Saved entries
■ ■ ■

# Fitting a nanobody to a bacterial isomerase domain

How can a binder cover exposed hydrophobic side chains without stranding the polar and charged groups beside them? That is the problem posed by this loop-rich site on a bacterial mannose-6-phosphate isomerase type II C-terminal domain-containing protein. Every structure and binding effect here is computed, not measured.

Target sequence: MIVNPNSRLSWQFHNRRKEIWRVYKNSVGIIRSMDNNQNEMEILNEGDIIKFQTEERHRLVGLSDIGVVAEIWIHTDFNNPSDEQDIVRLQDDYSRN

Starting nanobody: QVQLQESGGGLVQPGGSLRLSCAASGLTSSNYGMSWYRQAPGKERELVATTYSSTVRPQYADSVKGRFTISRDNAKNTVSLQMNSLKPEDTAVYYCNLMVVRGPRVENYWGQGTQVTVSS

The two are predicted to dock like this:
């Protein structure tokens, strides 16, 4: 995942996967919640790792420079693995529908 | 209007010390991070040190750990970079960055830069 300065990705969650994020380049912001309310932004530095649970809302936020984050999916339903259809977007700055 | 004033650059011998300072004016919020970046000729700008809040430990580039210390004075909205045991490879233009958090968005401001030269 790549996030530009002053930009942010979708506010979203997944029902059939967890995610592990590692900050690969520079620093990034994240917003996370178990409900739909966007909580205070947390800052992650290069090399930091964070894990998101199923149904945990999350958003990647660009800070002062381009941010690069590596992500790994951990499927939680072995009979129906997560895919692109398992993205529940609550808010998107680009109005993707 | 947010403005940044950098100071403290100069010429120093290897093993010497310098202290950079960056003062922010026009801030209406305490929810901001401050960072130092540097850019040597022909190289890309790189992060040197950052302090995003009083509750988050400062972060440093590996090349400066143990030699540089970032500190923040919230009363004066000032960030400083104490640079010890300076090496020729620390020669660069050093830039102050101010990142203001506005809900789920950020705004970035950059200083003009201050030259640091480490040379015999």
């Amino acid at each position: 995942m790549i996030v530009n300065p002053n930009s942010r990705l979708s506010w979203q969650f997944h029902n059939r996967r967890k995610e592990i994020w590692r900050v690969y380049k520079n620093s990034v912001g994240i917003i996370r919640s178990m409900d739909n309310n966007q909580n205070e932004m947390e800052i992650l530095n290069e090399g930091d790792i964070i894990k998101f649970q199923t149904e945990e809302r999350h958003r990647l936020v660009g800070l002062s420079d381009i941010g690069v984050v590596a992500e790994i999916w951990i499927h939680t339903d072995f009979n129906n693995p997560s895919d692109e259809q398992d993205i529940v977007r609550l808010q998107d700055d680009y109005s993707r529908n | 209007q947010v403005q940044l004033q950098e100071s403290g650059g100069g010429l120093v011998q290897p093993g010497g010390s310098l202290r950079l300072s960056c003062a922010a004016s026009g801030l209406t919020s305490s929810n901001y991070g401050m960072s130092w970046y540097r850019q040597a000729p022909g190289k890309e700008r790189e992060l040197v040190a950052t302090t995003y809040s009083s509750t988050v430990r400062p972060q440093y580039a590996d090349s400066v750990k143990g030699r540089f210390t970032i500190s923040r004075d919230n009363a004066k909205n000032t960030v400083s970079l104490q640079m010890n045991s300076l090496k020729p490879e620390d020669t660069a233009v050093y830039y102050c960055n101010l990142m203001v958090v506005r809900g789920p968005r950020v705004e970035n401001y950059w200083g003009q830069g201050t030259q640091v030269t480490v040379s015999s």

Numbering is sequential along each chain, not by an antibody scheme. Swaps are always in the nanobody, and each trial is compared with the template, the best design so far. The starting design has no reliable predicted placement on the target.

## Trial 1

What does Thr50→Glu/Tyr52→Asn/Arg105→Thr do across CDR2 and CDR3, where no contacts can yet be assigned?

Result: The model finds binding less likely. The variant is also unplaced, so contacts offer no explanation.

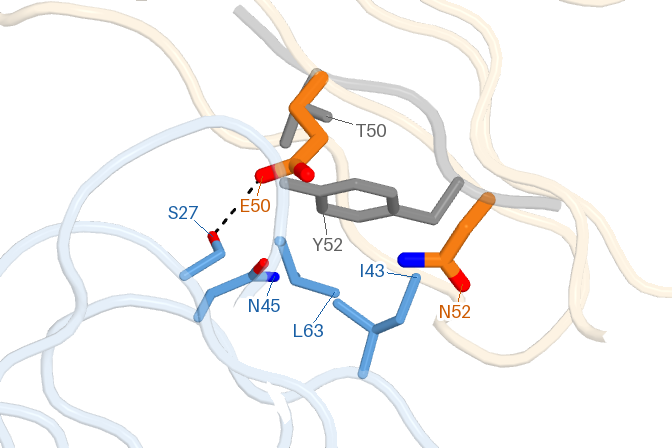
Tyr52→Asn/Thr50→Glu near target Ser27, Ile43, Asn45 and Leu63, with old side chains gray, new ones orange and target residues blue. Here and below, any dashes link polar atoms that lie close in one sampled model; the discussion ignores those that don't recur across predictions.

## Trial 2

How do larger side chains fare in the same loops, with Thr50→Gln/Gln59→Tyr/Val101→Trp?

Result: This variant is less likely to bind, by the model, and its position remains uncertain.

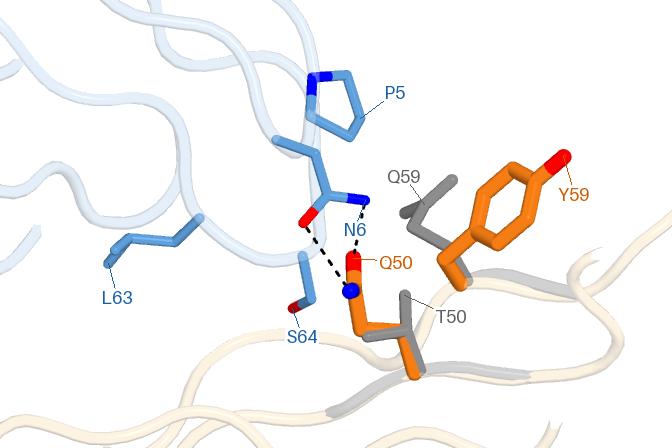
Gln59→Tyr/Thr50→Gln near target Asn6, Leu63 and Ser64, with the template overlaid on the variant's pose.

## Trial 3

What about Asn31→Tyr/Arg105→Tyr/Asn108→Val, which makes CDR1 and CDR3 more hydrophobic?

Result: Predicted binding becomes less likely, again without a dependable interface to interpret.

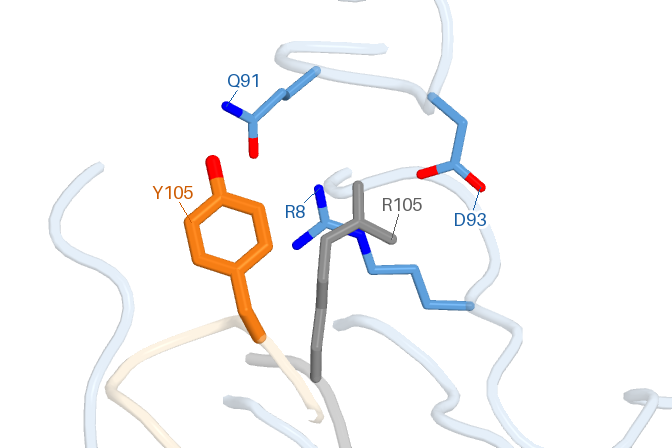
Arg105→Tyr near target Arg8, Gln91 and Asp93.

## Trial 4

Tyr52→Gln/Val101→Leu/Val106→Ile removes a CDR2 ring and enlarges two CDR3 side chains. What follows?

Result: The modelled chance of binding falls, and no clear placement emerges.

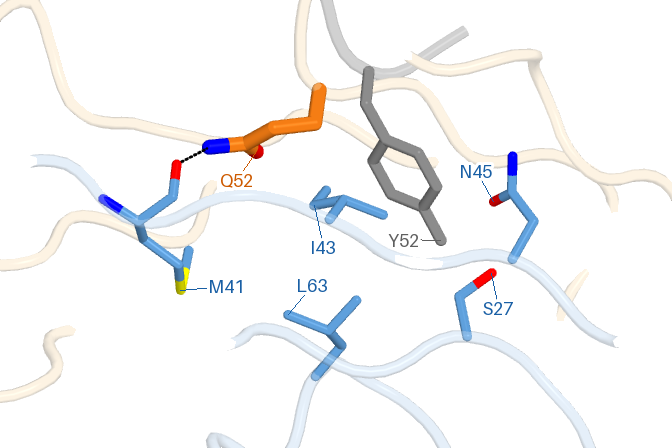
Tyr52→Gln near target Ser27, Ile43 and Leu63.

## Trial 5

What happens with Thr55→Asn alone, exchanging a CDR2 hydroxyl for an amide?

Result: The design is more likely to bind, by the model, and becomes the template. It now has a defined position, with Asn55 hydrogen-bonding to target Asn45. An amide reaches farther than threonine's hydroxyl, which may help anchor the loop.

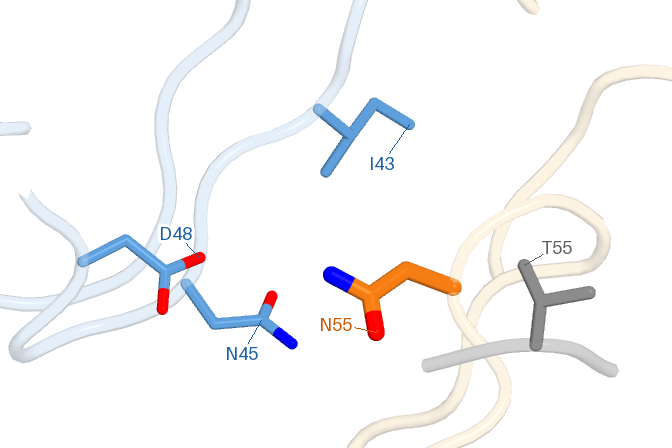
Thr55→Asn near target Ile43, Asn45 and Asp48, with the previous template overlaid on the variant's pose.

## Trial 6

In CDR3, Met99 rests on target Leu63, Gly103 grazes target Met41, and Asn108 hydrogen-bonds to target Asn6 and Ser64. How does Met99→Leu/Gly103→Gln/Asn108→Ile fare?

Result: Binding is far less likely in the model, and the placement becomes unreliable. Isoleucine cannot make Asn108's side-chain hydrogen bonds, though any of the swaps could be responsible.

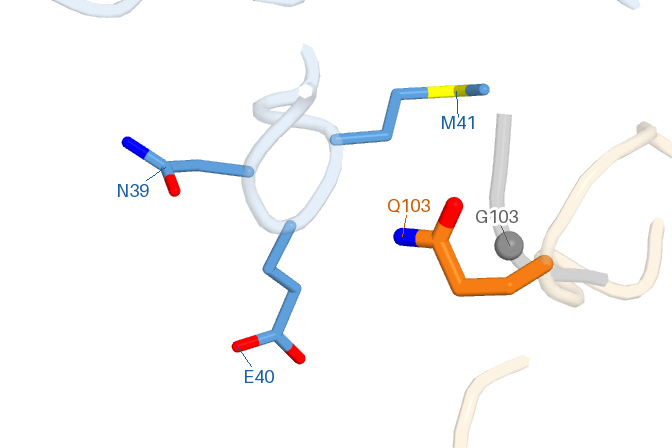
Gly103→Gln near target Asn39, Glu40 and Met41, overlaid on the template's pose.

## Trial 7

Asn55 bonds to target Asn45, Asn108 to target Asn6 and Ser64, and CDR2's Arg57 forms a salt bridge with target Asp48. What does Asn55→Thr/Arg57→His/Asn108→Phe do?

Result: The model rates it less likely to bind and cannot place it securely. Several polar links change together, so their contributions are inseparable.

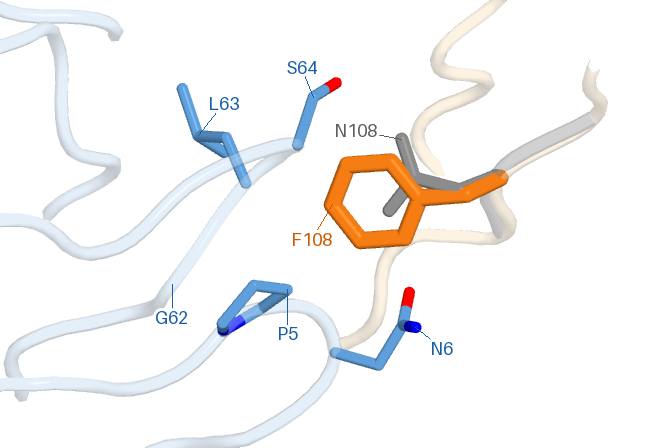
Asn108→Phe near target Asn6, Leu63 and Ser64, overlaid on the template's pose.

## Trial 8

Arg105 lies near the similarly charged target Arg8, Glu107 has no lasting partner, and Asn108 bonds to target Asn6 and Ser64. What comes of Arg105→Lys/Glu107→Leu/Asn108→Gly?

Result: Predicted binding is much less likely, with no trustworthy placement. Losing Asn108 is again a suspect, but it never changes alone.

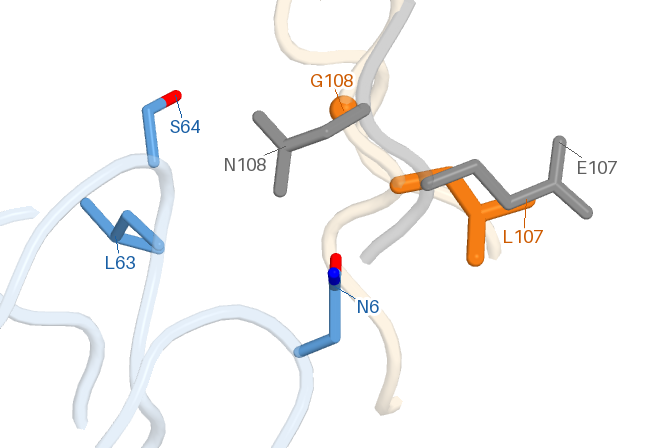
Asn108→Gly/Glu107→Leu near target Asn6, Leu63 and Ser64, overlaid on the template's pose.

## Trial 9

■ ■ ■

▶ [What needs to be done] If a line above includes the string "hydrophobic", pick it out.

▶ [Problem solution]
How can a binder cover exposed hydrophobic side chains without stranding the polar and charged groups beside them? That is the problem posed by this loop-rich site on a bacterial mannose-6-phosphate isomerase type II C-terminal domain-containing protein. Every structure and binding effect here is computed, not measured.
What about Asn31→Tyr/Arg105→Tyr/Asn108→Val, which makes CDR1 and CDR3 more hydrophobic?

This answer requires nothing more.